For some reason, none of your links worked for me, so I have no idea about the motherboard and RAM modules that you wanted me to look at. I live in Canada so availability is not the same anyway. I chose the ASUS  P10S-V/4L motherboard because it is reasonably priced and available. The board seems to be a server grade board, which has the C236 chipset and supports Xenon processors.

Cheers.

THECOM
Staff

From: THECOM

Dec-6

Fricking add pass-thrus...

https://tinyurl.com/ServerBoards

These bad boys: https://tinyurl.com/SeagateCheetah15K

https://tinyurl.com/ECC-DDR4-8GB

https://tinyurl.com/ECC-DDR4-16GB
There, that should cover the 4 links I gave you, in-order.
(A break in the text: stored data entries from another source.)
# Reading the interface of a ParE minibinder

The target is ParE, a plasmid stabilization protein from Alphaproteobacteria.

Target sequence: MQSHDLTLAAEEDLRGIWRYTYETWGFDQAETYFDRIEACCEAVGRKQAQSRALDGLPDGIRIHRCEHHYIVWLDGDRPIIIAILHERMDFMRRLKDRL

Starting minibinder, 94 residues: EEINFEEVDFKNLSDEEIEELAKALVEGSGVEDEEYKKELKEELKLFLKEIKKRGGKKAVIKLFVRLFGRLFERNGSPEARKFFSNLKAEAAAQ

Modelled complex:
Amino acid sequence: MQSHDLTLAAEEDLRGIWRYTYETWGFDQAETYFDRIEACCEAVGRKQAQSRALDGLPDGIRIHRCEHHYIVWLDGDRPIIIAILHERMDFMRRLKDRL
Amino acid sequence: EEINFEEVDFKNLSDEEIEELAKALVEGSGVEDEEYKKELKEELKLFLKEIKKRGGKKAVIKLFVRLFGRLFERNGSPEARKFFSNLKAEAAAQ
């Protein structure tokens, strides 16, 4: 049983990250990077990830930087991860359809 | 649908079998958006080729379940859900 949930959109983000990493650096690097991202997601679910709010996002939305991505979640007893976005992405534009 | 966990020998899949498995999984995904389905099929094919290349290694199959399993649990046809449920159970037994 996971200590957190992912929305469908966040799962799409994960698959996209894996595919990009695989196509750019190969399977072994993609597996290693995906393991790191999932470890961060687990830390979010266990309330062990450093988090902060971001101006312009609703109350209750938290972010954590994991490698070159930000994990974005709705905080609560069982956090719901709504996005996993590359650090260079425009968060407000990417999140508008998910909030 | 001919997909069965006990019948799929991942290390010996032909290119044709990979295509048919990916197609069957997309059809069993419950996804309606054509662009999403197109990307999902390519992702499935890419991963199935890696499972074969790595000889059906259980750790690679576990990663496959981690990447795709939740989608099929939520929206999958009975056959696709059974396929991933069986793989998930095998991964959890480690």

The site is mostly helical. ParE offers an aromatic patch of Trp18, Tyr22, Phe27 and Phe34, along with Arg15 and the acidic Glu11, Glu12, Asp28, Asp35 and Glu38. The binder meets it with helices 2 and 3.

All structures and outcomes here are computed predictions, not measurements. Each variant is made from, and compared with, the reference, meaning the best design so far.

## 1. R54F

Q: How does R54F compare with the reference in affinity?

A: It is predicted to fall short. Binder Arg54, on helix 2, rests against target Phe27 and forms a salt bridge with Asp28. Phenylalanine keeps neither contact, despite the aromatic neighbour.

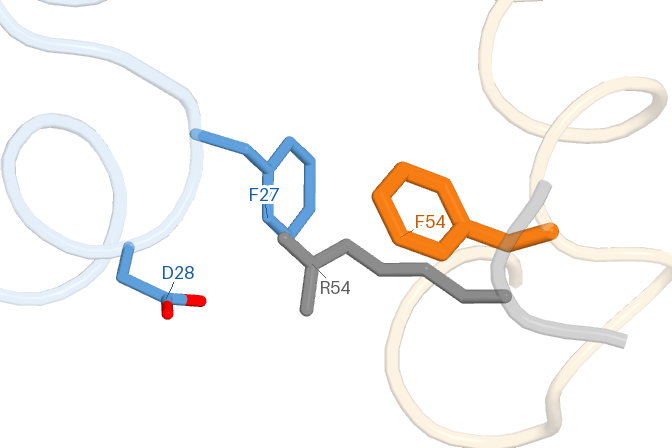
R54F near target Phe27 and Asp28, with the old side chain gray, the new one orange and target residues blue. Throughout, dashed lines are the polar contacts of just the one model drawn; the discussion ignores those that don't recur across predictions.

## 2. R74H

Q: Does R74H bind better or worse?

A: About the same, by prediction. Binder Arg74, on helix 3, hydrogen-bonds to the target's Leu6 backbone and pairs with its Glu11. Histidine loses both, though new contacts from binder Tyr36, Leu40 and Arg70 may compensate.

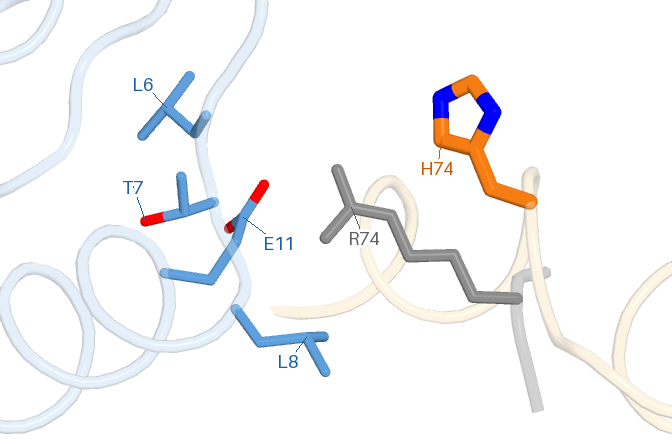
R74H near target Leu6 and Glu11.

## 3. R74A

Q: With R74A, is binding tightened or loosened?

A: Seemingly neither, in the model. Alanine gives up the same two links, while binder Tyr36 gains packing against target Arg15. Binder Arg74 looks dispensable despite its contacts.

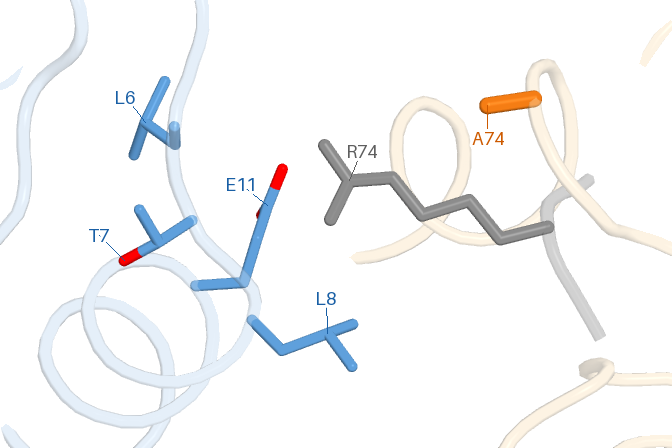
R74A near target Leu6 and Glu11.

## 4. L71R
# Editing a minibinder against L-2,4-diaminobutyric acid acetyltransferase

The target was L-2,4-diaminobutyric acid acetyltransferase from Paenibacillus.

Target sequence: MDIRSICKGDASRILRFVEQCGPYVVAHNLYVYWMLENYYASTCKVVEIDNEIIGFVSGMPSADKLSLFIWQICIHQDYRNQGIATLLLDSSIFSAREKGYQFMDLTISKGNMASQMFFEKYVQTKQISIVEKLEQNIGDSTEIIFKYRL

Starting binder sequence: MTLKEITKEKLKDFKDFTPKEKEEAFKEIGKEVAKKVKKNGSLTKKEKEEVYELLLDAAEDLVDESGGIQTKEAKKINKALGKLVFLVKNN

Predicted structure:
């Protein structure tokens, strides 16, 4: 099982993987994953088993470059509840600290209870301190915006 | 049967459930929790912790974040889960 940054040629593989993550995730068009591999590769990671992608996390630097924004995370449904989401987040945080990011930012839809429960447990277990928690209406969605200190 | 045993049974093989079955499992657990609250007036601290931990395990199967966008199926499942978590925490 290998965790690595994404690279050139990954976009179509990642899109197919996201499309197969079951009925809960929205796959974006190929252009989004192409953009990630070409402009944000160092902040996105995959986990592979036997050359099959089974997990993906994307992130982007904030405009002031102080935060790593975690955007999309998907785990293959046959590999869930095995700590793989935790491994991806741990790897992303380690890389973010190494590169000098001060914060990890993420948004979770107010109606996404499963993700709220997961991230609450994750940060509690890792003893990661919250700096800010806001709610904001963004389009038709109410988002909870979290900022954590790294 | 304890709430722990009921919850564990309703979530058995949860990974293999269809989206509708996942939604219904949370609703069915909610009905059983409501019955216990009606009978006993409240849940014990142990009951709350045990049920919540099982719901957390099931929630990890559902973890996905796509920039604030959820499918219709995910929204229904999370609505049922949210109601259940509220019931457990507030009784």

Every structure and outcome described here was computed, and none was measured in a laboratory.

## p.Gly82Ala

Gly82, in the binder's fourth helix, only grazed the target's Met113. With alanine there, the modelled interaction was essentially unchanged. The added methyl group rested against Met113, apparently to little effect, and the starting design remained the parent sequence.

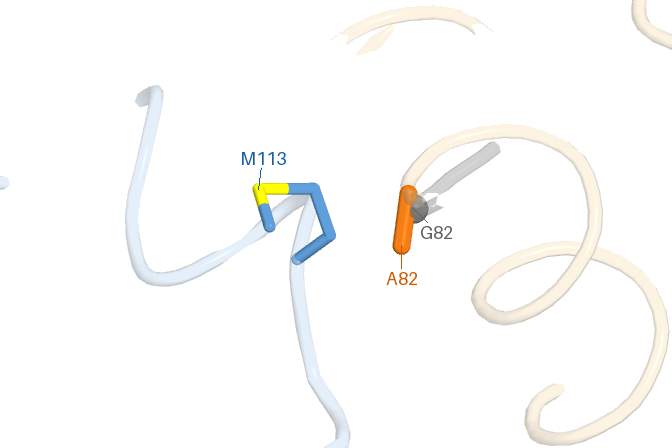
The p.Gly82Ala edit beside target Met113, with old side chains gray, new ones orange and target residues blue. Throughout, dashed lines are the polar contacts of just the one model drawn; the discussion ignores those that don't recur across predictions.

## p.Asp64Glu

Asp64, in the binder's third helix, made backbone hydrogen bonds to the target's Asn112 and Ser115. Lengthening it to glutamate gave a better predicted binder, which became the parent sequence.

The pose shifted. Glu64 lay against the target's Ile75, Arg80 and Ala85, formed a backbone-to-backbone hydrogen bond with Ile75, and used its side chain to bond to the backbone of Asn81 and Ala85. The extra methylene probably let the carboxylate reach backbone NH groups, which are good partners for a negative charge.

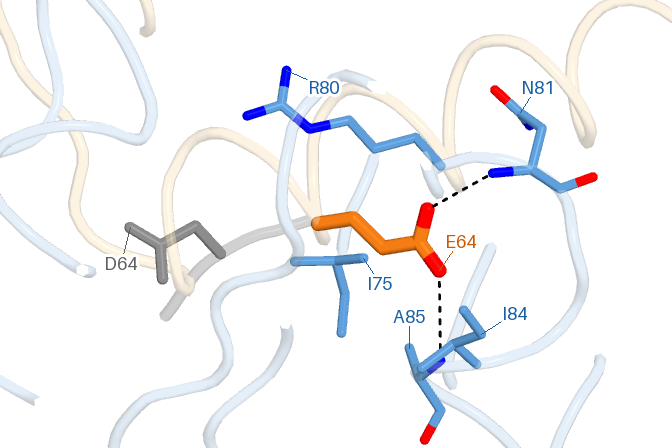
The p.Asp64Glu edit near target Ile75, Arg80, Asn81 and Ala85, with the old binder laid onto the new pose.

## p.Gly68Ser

I'd give you pointers to SAS SSDs, but their pricing is TOTALLY out of whack.
 
  • Edited December 6, 2017 6:59 pm  by  THECOM
xSomeguyx

From: xSomeguyx

Dec-7

I think the commentary on RAID 5 is correct; with BIG drives, rebuild time for a gigantic array is extensive, and is more prone to completely borking since you're taxing the other disks.  I do think that it's overstated though; I've rebuilt RAID 6 arrays (same as RAID 5, but instead of one parity drive there are two) with 12 disks a number of times, and though it's not fast it does succeed.  I'm a big fan of RAID 10 though, especially if you can sacrifice the disk space; the speed boost is real nice, especially when you're talking about writes.



The problem isn't the RAID5 itself.  It's the size of the disks themselves vs the overall number of disks in the raid.
With a 12 disk RAID, you're spreading out your data MUCH further than you are with a 3 drive RAID.  And with double-parity, you have more recovery chances.
With a 4TB drive, the URE rate is something like 10^14.  This gives you an almost guaranteed error at 12.5TB (3 plus a bit) complete read cycles of the array.

Since your RAID is still, only 8TB, your chances of tripping a URE aren't terrible.  The more drives you add, and the more parity stripes you add, the better your chances of not hitting a truly unrecoverable error.

But, with 6, 8 and even the newer 10+TB drives, your chances of tripping a URE are STILL only about 10^14 (some better drives are 10^15, giving you a bigger margin of safety).
Why are these figures not improving with the improvements in tech?  Because the areal density of the drives keep going up.
So, essentially, they're the same mechanism, they're just cramming more into the same space.